The latest PropTrack Home Price Index revealed that home prices in Brisbane have increased by nearly 14 percent over the past twelve months.

“Brisbane has experienced remarkable growth over the past few years, successfully avoiding the interest rate-induced price declines seen in other areas,” said PropTrack senior analyst Karen Dellow.

“In fact, Brisbane has even surpassed Melbourne, becoming the second most expensive city in Australia due to this growth.”

“Double-digit growth in purchase inquiries has led to competitive market conditions in Brisbane, resulting in prices reaching unprecedented heights.”

“Furthermore, higher interest rates have decreased borrowing power, and with prices continuing to rise, affordability constraints are pushing buyers towards units.”

This trend is evident across Australia’s capital cities, as many individuals seek more affordable housing options in light of rising costs.

Even purchasing a block of land has become significantly more expensive, contributing to the overall affordability crisis faced by buyers.

New research from Oliver Hume indicates that the average price of a block of land in southeast Queensland is now $380,640.

This price has increased by 11 percent over the three months leading up to the end of June.

Additionally, it rose by 14.3 percent over the twelve months ending in June, reflecting a significant upward trend.

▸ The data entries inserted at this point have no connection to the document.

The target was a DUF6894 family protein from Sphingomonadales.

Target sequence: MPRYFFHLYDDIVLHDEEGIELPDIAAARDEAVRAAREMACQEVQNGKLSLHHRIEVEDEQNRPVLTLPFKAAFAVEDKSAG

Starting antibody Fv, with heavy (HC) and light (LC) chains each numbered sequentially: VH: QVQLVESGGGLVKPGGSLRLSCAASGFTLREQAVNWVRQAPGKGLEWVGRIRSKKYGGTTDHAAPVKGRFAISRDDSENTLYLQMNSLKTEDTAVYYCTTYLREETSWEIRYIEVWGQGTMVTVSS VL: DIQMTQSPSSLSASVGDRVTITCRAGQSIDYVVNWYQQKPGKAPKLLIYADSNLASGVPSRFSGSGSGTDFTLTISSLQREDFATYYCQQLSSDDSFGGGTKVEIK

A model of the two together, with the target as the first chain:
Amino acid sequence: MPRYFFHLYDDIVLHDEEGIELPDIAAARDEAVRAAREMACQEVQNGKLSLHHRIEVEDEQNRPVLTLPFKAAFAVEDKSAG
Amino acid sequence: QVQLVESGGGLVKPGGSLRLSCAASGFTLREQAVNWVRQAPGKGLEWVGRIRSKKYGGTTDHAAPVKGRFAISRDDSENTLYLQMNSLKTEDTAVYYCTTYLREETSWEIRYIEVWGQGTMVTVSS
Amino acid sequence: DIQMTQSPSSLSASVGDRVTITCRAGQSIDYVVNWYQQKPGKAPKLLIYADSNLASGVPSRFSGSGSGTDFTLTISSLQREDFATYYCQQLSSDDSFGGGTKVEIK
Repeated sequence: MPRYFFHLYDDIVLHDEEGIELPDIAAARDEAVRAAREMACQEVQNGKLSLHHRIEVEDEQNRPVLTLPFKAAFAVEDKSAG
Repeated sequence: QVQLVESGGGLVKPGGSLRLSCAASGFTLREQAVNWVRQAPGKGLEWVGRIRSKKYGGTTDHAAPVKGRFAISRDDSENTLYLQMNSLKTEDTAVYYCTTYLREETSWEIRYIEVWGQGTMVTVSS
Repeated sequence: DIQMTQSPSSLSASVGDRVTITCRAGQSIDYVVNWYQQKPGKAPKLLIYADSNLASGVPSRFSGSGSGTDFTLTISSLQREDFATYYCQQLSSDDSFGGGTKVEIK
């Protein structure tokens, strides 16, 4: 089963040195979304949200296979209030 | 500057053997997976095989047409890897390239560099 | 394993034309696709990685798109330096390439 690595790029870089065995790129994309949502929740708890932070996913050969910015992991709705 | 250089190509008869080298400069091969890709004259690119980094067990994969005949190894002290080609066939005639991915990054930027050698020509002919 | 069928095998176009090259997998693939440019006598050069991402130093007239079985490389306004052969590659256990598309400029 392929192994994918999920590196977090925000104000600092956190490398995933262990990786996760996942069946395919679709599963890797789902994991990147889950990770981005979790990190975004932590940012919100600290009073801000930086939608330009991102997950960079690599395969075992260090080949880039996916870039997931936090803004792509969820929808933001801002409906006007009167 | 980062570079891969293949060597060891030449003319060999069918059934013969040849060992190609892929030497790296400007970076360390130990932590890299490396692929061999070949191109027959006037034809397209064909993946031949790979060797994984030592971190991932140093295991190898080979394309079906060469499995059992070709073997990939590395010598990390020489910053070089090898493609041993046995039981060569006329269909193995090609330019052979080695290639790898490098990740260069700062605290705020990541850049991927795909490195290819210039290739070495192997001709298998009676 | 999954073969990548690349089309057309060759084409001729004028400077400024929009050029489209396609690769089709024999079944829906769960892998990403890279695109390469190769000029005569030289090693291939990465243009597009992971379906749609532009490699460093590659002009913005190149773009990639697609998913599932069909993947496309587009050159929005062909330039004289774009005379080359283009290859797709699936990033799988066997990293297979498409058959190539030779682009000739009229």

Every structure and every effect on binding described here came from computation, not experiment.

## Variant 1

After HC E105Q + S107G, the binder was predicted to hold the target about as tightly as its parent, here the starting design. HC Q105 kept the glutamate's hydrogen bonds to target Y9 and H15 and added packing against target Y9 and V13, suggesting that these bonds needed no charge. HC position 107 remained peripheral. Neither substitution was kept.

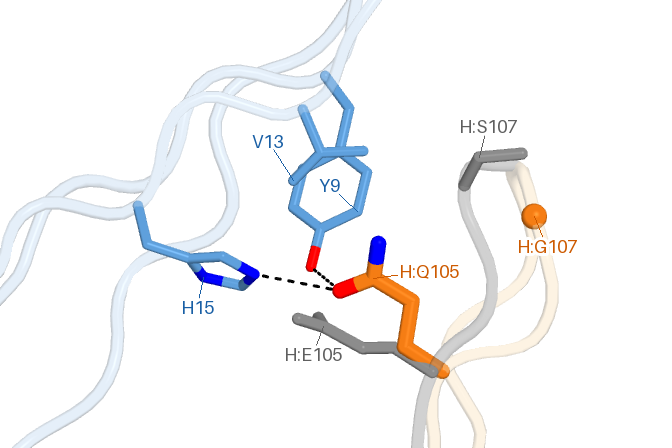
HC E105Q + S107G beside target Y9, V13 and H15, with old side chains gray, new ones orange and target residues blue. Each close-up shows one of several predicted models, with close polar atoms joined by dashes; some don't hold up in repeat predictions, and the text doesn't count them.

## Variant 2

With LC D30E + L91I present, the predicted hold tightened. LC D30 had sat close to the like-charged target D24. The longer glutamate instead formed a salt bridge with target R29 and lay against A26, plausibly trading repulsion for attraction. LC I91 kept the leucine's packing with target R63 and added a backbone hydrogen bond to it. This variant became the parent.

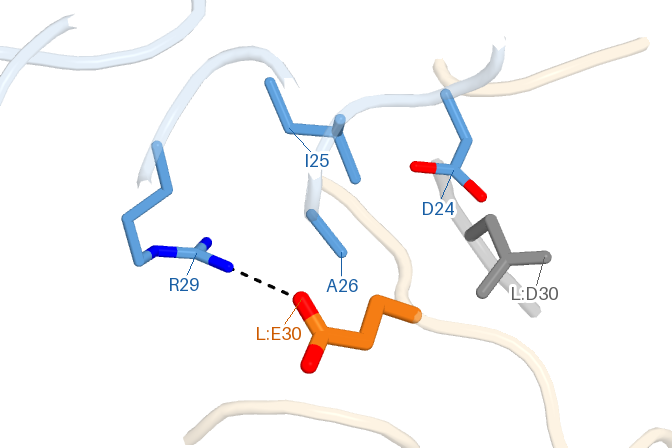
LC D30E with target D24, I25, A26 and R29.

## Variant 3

The average price of land increased by nearly $38,000 during the most recent quarter, highlighting rapid growth in the market.

Julian Coppini, the chief executive officer of Oliver Hume, stated that prices across southeast Queensland have steadily climbed in recent years.

He also noted that prices are expected to continue rising as the population increases in the region.

“The southeast Queensland market is among the strongest in the country, and we do not anticipate any changes soon,” he added.

The latest ANZ Housing Affordability Report reveals that the gap between Melbourne and Brisbane’s median home prices has widened considerably.

Now, Brisbane is becoming much less affordable compared to Melbourne, affecting potential buyers’ decisions in both cities.

ANZ economist Madeline Dunk mentioned that Melbourne is gaining an affordability advantage over other capital cities, offering a silver lining for buyers.

In March 2020, the median home price difference between Melbourne and Brisbane was 36.6 percent, but it has shifted significantly.

As of August 2024, the median home price in Melbourne is now 11.3 percent lower than in Brisbane.

“Melbourne residents who once considered moving to Brisbane for better affordability and warm weather may now reconsider their options,” Ms. Dunk said.

These changing dynamics could slow interstate migration from Victoria and attract more people back to Melbourne, potentially leading to price increases.